Itakura, Kelly Y., and Charles LA Clarke. "Using dynamic markov compression to detect vandalism in the wikipedia." Proceedings of the 32nd international ACM SIGIR conference on Research and development in information retrieval. ACM, 2009.
- It uses a rather strange feature extraction: It compresses data using DMC method and then get compression ratio "judged the test edit to be spam if the compression ratio with the spam training set was higher than the compression ratio with the ham training set" (ham = good edit, spam = bad edit)
- Vandalism it can detect is limited to adding texts and changing texts (it can't detect text removal)
- There is another research that work in similar way but using LZW instead of DMC method.
- This method is more effective in finding vandalism in adding texts, it gives 13% precision and 92.8% recall. IMO it's better to use this method as a feature (alongside other features like user age) not a classifier. But as a stand-alone classifier it can help patrols given the precision and recall.
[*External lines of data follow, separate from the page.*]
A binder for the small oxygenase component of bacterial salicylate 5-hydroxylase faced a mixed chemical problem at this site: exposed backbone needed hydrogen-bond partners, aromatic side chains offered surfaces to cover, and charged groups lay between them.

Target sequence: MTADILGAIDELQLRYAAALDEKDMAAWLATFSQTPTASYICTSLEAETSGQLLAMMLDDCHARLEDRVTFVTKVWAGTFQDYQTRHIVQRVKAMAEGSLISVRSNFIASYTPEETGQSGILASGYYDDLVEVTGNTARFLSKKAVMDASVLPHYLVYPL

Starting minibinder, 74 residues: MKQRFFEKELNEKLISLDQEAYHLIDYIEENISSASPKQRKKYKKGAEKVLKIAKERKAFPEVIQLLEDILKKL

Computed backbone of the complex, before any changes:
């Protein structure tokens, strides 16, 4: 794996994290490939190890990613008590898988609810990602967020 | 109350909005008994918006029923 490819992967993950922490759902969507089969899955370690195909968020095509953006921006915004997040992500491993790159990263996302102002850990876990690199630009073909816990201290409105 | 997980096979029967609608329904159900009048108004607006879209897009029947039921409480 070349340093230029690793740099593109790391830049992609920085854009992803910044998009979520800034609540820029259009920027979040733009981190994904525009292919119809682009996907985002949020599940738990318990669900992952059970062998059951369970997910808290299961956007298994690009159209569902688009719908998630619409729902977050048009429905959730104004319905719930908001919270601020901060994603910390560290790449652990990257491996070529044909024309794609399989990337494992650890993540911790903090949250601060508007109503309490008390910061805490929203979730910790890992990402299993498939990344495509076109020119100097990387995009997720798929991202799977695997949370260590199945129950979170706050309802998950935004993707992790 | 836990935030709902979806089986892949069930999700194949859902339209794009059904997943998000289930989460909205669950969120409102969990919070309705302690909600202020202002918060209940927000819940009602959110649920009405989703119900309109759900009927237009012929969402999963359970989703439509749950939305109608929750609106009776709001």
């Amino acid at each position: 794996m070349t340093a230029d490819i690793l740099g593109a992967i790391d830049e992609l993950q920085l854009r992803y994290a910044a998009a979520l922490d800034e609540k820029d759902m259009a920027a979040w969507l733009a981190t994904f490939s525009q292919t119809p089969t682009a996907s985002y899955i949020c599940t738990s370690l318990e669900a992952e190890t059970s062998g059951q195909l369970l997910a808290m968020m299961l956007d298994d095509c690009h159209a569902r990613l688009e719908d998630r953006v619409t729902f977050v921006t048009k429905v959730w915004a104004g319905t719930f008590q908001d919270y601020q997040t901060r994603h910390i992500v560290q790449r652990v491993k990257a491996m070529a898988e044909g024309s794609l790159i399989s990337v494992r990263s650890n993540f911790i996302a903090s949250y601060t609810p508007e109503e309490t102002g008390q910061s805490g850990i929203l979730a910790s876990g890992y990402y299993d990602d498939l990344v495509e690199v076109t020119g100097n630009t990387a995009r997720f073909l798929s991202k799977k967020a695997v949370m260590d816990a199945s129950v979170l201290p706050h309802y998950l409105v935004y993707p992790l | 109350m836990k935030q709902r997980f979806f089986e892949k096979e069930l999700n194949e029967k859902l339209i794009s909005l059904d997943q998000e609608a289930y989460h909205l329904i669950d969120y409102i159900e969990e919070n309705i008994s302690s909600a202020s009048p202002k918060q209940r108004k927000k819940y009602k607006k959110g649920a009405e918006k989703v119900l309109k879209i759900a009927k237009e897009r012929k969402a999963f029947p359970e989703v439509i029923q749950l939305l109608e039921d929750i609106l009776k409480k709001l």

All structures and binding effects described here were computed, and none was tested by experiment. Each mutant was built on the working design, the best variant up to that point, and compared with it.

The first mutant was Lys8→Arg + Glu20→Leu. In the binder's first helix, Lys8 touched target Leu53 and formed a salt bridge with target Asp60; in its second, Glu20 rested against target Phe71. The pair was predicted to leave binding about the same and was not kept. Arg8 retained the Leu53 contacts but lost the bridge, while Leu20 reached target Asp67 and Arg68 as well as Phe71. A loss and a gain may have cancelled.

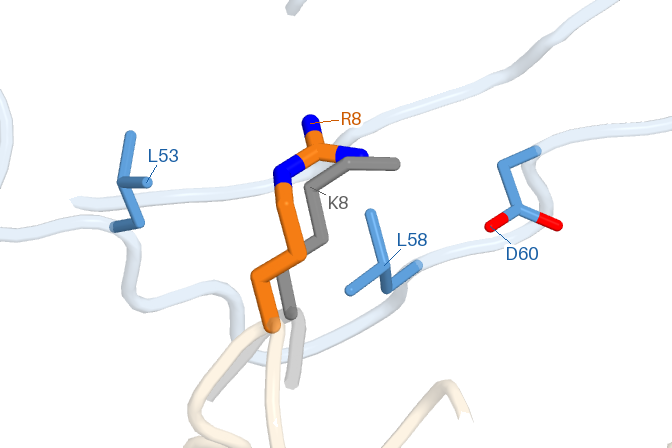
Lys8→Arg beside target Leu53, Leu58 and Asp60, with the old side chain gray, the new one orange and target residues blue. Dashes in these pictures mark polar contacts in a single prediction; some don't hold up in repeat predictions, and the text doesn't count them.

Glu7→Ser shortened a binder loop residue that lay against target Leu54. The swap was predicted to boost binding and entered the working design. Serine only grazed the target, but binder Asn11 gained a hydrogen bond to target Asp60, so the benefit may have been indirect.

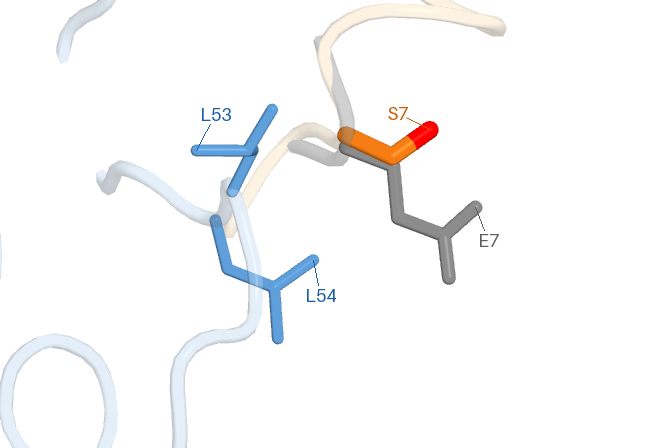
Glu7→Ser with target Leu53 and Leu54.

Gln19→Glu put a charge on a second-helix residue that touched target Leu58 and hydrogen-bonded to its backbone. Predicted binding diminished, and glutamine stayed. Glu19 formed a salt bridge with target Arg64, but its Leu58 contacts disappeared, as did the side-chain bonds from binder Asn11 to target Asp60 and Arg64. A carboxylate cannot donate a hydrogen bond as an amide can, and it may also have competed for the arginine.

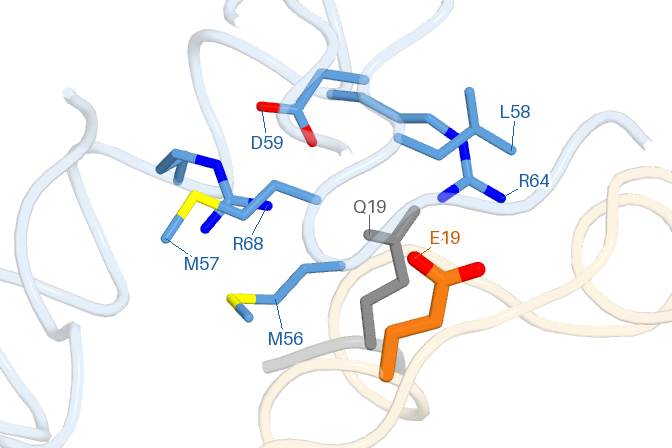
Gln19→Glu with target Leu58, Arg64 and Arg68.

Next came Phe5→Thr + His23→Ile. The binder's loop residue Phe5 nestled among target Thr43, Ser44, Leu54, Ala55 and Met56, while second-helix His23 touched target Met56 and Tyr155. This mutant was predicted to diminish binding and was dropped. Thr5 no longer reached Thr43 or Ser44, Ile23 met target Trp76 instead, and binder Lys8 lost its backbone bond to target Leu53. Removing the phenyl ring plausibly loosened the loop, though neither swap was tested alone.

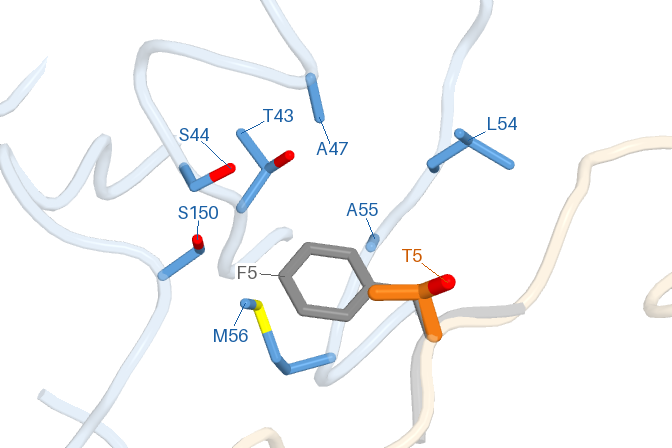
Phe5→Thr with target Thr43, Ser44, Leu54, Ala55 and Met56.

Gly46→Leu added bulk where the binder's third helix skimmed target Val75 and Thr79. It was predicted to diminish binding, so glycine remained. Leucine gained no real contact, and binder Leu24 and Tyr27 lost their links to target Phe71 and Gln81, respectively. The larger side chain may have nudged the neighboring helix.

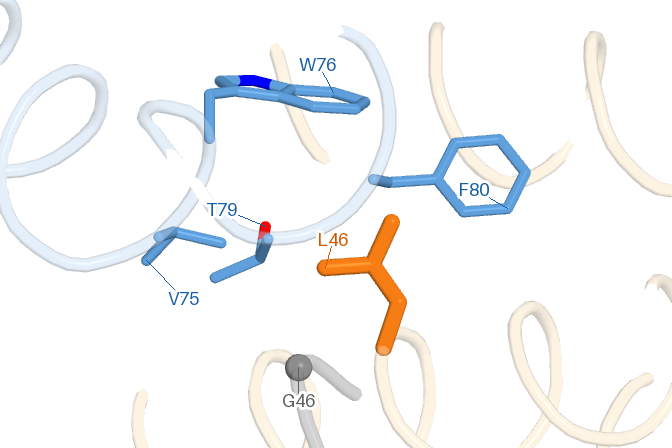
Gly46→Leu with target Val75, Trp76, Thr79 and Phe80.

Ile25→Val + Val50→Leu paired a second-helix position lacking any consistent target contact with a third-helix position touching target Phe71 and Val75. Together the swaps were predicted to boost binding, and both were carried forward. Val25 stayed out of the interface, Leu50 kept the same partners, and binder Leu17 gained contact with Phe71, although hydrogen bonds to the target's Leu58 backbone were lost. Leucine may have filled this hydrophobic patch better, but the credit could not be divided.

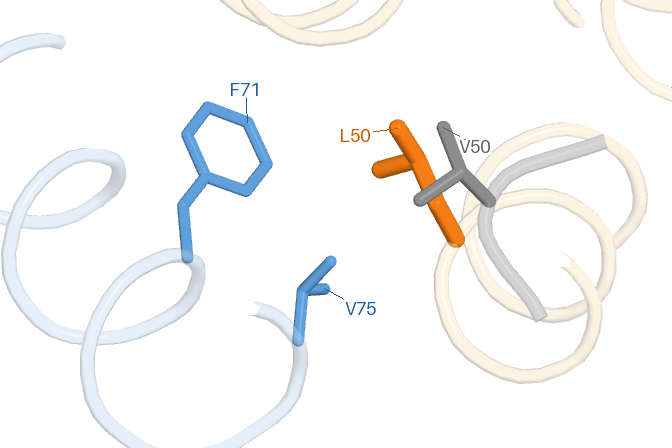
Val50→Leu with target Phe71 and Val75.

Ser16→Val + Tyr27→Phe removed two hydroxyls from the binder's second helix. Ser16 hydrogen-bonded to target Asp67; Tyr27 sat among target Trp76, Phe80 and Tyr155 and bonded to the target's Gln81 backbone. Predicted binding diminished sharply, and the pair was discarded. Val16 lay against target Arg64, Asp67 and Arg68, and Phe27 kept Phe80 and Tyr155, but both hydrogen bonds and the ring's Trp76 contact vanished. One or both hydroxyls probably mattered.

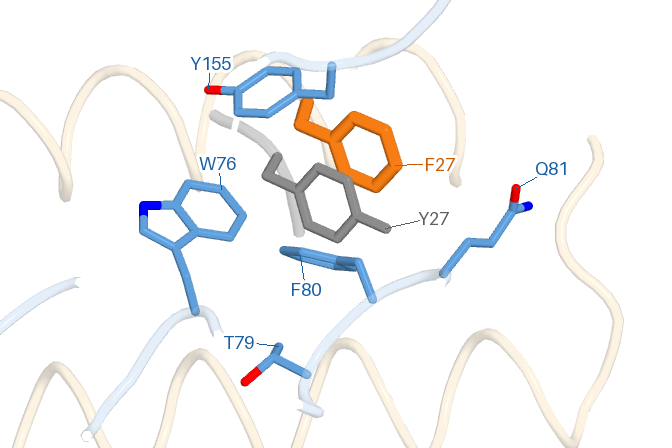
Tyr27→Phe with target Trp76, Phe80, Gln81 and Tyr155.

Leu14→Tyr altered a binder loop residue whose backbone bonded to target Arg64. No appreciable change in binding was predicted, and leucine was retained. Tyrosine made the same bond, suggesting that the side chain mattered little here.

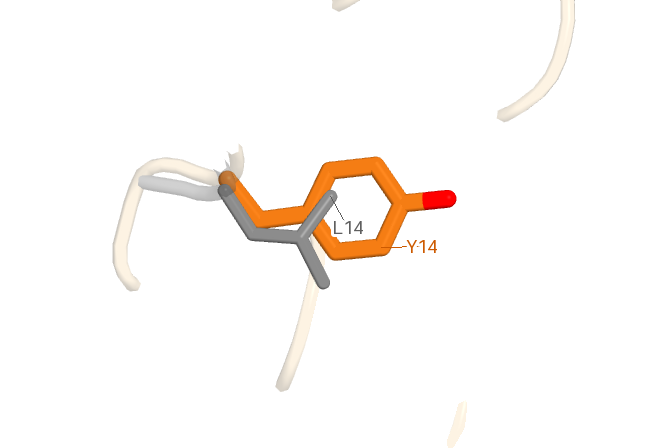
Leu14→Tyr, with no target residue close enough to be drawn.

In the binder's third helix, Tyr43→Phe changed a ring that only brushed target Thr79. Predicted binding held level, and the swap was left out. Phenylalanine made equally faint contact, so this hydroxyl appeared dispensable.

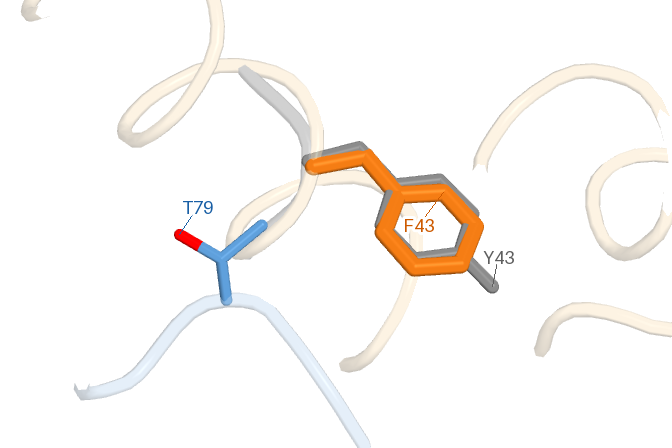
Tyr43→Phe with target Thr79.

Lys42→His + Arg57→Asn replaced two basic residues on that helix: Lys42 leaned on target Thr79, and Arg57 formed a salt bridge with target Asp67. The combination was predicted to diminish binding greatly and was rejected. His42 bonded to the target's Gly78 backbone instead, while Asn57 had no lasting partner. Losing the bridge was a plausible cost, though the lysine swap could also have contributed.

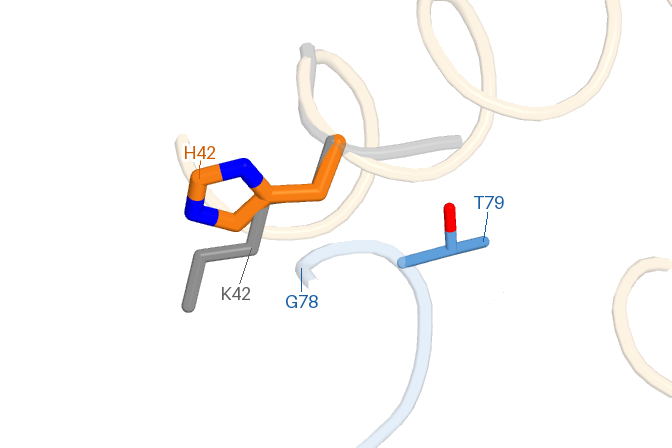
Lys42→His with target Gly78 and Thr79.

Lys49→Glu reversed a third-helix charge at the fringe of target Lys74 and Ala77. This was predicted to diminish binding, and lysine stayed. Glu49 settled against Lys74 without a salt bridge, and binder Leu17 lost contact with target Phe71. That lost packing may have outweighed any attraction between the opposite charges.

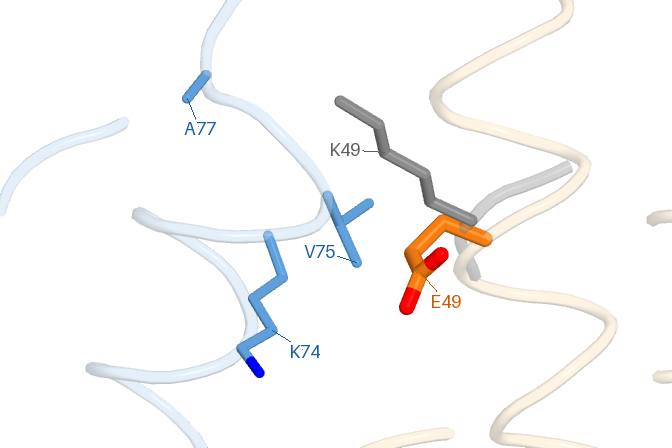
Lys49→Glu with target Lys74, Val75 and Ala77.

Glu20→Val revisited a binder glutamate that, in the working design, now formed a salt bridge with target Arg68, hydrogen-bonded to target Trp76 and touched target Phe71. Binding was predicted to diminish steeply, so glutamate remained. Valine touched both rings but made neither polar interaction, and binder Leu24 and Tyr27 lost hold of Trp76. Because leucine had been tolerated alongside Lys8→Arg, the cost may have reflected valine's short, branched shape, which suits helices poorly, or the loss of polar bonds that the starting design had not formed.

- Discussions of vandalism models tend to include a discussion of fitness for "zero-delay" and "historical" vandalism detection. It seems that realtime takes a back seat because it tends to have substantially lower fitness.
- When discussing realtime system, the idea of realtime computation of the feature set is not discussed very carefully. In the context of actually using these classifiers to do something useful, both realtime features and realtime computation is necessary.